Failure to Prevent Duplicate Medication Orders and Monitor PRN Sedative Side Effects
Penalty
Summary
The facility failed to ensure residents were free from unnecessary drugs by allowing duplicate medication orders and not implementing monitoring for medication side effects. For one resident with diagnoses including palliative care encounter, congestive heart failure, and acute kidney disease, the medical record contained two separate PRN orders for lorazepam oral concentrate 2 mg/mL, each directing administration of 0.5 mL by mouth every 8 hours as needed, one for anxiety and one for terminal agitation. Despite FDA prescribing information indicating the need to monitor for adverse effects such as respiratory depression, cognitive impairment, paradoxical reactions, and dependence or withdrawal symptoms, the resident’s care plan and physician orders did not include any documented monitoring parameters for lorazepam use, including monitoring for sedation, respiratory status, or cognitive changes. The DON confirmed that the record lacked monitoring interventions for lorazepam. Another resident, admitted with multiple diagnoses including diabetes, congestive heart failure, and mild cognitive impairment, had duplicate PRN orders for bisacodyl suppositories.
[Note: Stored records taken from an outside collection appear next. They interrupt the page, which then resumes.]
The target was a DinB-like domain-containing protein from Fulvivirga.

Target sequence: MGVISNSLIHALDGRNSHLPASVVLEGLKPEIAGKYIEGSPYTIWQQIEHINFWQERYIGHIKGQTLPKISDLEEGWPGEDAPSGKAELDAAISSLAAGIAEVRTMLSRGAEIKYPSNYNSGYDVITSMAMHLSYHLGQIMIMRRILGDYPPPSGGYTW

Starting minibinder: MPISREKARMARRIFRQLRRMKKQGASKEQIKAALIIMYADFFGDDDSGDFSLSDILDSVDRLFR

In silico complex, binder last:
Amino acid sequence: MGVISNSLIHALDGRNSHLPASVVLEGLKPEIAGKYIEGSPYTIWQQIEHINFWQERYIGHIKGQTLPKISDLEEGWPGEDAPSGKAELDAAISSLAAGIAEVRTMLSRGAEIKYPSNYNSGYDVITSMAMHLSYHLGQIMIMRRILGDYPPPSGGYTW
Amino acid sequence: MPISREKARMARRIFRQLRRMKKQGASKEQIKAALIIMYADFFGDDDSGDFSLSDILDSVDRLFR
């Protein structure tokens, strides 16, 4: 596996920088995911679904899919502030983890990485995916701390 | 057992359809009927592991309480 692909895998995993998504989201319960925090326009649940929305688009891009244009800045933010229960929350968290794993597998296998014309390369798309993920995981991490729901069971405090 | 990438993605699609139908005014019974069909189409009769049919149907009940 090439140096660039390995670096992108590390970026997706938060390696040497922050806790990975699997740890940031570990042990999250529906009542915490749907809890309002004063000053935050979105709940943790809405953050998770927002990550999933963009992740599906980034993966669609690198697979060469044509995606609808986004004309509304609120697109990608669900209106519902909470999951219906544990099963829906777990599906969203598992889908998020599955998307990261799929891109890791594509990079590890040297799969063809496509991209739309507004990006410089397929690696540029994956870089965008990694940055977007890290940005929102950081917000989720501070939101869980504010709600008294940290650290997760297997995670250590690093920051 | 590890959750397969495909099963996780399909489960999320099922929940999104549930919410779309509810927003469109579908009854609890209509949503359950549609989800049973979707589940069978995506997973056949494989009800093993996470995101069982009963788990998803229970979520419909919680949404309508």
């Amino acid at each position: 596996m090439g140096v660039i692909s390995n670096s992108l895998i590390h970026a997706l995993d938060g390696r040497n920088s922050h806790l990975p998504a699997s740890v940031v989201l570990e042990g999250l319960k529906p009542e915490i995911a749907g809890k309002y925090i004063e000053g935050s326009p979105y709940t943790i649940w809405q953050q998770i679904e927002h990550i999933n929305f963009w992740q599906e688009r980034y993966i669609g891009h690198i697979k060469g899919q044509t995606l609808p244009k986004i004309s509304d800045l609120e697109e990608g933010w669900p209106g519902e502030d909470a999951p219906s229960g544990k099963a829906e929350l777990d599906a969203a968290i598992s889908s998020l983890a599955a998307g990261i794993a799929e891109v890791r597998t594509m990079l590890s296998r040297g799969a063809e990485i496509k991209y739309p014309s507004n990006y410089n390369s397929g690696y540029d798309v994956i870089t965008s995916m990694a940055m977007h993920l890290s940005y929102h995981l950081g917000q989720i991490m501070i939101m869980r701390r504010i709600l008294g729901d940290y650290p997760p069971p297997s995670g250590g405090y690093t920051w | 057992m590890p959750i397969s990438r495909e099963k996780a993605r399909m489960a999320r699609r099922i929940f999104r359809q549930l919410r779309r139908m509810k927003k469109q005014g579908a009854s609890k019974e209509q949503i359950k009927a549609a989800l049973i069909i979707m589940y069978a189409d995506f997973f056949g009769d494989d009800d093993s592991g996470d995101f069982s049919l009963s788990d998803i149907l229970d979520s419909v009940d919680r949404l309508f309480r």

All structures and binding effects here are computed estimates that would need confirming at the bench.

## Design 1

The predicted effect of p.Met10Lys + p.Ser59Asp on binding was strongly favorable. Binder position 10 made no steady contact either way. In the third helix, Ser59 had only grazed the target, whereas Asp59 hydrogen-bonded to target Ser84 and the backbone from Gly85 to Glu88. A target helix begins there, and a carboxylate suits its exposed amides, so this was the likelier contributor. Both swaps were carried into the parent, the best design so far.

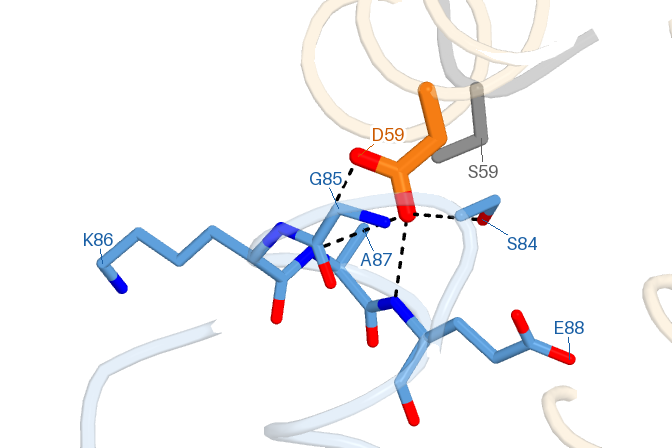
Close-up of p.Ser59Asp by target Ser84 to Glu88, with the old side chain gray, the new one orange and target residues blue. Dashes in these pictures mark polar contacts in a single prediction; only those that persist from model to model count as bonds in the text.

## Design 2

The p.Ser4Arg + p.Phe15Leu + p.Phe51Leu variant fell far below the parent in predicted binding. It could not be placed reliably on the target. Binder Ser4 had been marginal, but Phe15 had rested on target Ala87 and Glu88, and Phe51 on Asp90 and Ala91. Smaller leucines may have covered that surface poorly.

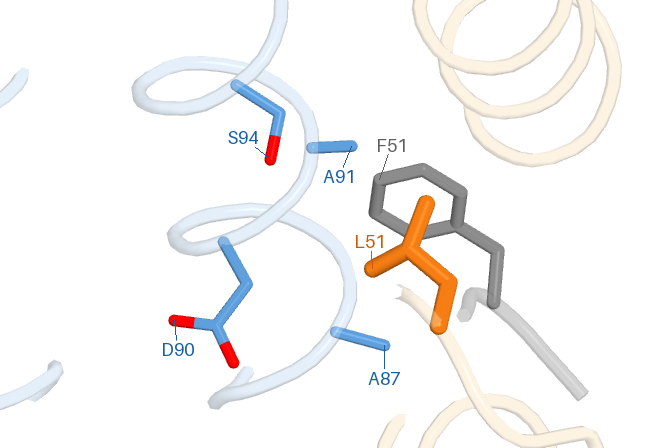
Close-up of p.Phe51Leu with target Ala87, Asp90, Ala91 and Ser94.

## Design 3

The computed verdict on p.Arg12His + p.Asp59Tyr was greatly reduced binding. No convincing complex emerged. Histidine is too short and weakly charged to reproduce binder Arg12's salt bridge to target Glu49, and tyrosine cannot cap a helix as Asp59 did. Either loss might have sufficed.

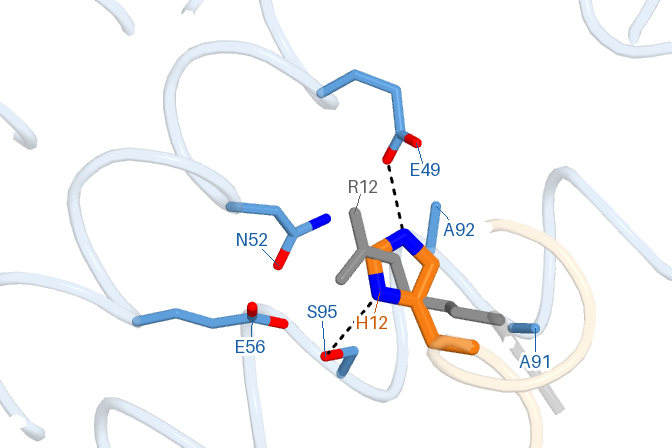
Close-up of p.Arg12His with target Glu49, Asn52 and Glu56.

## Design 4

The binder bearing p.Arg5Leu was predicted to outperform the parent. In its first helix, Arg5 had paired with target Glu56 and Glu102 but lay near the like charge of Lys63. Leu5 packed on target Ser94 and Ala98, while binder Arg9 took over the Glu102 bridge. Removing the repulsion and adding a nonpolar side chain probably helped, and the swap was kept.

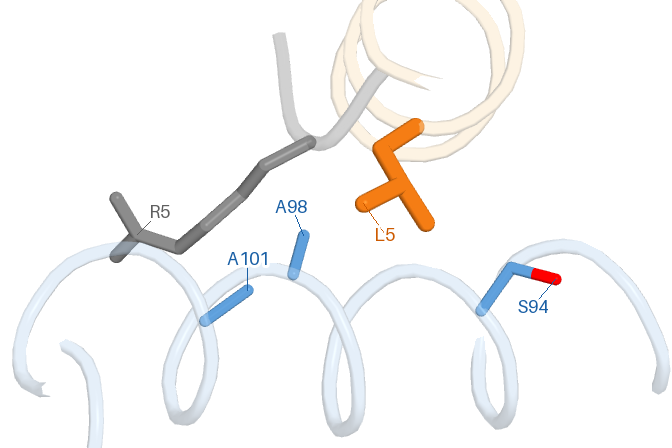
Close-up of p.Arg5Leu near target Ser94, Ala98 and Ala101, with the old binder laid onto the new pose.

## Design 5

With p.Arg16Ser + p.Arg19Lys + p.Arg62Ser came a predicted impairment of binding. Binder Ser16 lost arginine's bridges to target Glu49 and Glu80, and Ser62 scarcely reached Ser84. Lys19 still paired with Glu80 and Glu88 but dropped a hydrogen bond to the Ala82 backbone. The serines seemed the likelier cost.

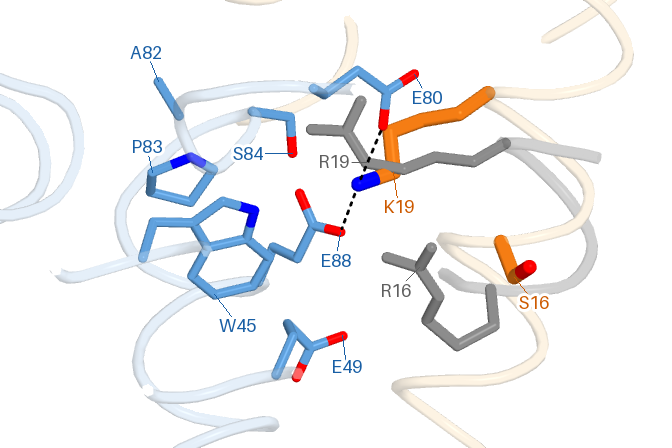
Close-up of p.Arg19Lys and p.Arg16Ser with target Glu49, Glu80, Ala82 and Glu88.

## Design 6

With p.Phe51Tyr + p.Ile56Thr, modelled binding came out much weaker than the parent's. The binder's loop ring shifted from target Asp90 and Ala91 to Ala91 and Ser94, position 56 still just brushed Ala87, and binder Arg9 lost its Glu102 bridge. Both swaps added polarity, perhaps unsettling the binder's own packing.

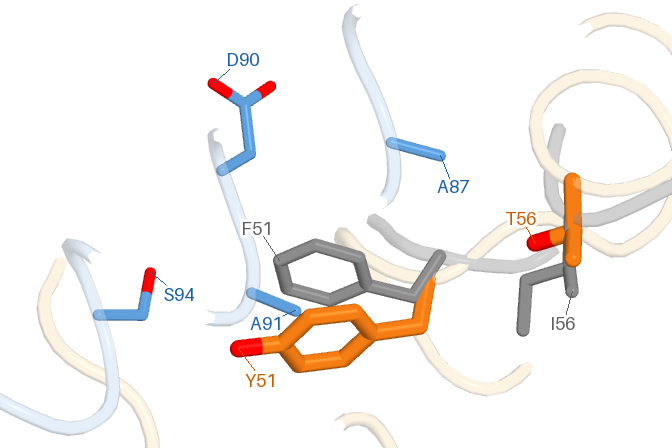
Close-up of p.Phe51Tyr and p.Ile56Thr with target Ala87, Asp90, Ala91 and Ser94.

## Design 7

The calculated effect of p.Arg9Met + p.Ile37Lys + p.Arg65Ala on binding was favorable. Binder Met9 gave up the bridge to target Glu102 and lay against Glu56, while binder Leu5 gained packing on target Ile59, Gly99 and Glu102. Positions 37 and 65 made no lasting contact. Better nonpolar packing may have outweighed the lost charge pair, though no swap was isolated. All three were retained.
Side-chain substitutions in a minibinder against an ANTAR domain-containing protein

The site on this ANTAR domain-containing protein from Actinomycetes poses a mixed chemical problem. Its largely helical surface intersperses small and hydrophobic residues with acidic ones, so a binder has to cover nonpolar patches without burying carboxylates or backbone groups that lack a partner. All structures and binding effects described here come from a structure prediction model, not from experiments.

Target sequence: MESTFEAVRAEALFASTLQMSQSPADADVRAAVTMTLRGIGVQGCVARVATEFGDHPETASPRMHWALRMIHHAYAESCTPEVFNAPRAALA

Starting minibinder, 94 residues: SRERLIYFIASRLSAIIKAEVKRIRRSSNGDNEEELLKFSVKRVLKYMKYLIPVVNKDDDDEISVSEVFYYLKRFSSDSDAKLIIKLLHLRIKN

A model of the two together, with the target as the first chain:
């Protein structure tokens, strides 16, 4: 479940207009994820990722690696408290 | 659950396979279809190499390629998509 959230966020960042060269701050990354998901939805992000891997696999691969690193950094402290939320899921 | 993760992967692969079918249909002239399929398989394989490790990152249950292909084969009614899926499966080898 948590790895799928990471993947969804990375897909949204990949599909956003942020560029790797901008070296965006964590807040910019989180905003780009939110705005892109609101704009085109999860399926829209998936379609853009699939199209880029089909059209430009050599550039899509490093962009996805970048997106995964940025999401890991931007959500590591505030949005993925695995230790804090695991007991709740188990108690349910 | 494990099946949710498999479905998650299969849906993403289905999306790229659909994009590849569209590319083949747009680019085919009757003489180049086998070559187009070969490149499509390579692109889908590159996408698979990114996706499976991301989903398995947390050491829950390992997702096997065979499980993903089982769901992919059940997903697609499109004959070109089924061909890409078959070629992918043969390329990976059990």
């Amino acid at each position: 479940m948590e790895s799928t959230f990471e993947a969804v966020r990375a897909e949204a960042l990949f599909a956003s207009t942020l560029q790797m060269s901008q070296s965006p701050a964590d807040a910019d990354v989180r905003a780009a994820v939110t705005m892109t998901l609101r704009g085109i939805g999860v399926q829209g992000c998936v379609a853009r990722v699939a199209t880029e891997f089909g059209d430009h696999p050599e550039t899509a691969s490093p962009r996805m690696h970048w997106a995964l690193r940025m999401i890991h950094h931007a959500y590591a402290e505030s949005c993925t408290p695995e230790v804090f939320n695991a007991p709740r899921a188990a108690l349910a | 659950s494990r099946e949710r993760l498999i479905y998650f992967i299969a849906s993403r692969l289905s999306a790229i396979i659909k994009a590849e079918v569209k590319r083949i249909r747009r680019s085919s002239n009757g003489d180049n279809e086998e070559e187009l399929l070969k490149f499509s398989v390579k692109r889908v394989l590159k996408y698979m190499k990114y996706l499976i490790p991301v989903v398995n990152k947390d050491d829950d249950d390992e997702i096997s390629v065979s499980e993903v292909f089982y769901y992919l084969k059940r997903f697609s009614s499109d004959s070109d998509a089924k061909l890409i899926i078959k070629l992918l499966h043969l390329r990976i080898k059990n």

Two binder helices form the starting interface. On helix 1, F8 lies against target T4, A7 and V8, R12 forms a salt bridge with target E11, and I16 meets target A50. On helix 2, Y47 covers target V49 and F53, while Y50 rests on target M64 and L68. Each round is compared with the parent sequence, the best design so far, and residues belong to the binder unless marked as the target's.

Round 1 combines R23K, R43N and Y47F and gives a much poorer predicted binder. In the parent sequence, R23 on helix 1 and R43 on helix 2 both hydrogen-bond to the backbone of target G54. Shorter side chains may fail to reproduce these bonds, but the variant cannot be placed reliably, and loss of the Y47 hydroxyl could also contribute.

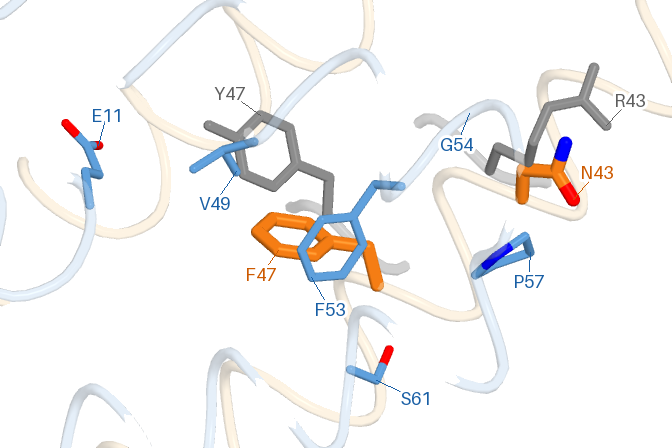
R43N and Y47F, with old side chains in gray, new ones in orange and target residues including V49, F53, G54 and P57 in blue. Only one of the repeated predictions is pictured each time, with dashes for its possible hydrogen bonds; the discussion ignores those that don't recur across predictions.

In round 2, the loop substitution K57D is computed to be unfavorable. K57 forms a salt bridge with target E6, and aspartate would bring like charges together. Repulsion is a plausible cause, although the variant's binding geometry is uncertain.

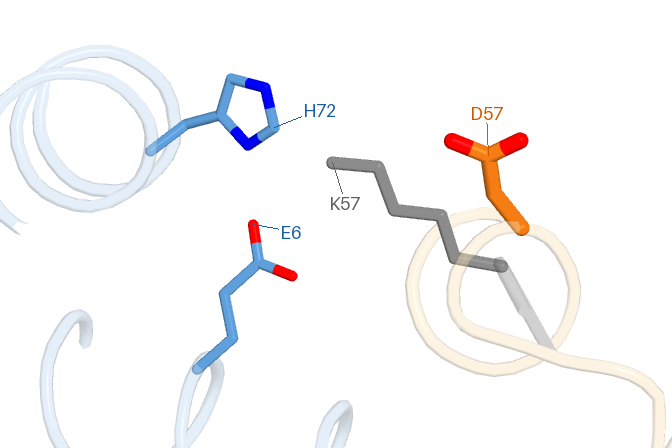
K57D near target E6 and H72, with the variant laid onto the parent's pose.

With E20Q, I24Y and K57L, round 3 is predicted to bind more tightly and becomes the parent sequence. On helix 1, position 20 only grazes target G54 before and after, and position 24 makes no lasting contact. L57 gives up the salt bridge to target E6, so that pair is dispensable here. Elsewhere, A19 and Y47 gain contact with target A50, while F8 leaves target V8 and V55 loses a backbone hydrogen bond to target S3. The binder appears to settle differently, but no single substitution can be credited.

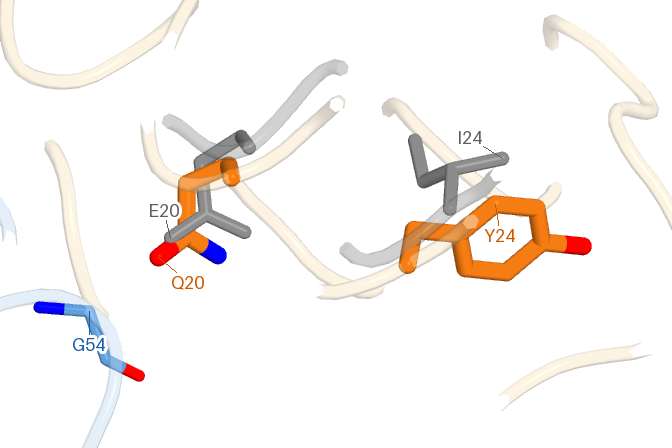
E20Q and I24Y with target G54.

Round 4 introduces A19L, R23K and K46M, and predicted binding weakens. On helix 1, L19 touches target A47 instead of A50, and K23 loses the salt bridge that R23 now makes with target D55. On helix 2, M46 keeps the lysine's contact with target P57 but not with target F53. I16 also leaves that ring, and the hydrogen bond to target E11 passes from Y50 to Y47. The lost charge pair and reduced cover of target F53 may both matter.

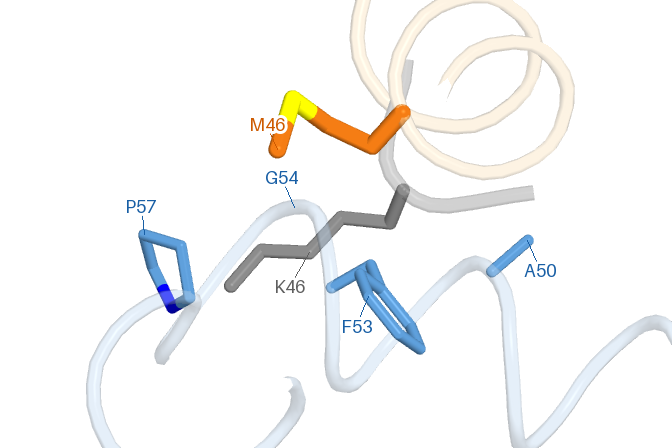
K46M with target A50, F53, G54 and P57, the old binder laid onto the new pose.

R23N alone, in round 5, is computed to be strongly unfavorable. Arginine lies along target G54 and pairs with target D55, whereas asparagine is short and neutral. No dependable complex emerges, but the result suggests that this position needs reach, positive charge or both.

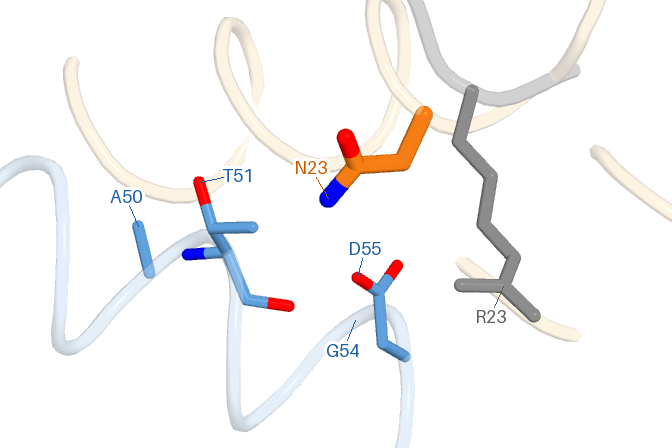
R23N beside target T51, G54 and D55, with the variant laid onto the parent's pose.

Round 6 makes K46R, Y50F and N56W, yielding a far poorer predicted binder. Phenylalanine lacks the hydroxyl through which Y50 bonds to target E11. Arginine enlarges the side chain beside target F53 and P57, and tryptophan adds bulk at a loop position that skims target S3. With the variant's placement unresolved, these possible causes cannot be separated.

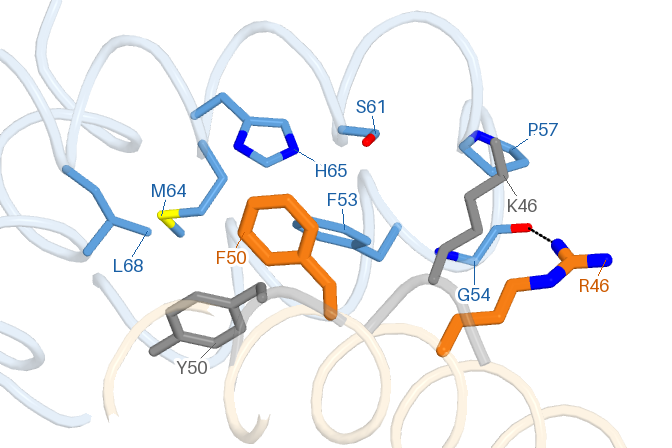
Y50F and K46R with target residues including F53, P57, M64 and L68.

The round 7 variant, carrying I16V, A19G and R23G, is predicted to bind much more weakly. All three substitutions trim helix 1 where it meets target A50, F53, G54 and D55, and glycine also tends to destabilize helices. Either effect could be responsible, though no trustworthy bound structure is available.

One order directed insertion of a 10 mg bisacodyl suppository rectally as needed for constipation if there were no results within 24 hours from a bisacodyl tablet, and a second order directed insertion of a 10 mg bisacodyl rectal suppository every 24 hours as needed for no bowel movement after the prior bowel protocol regimen. On interview, the CRN acknowledged that the resident had two bisacodyl suppository orders in error. These findings showed the facility did not prevent duplicate medication orders or ensure appropriate monitoring for medication side effects for the residents reviewed.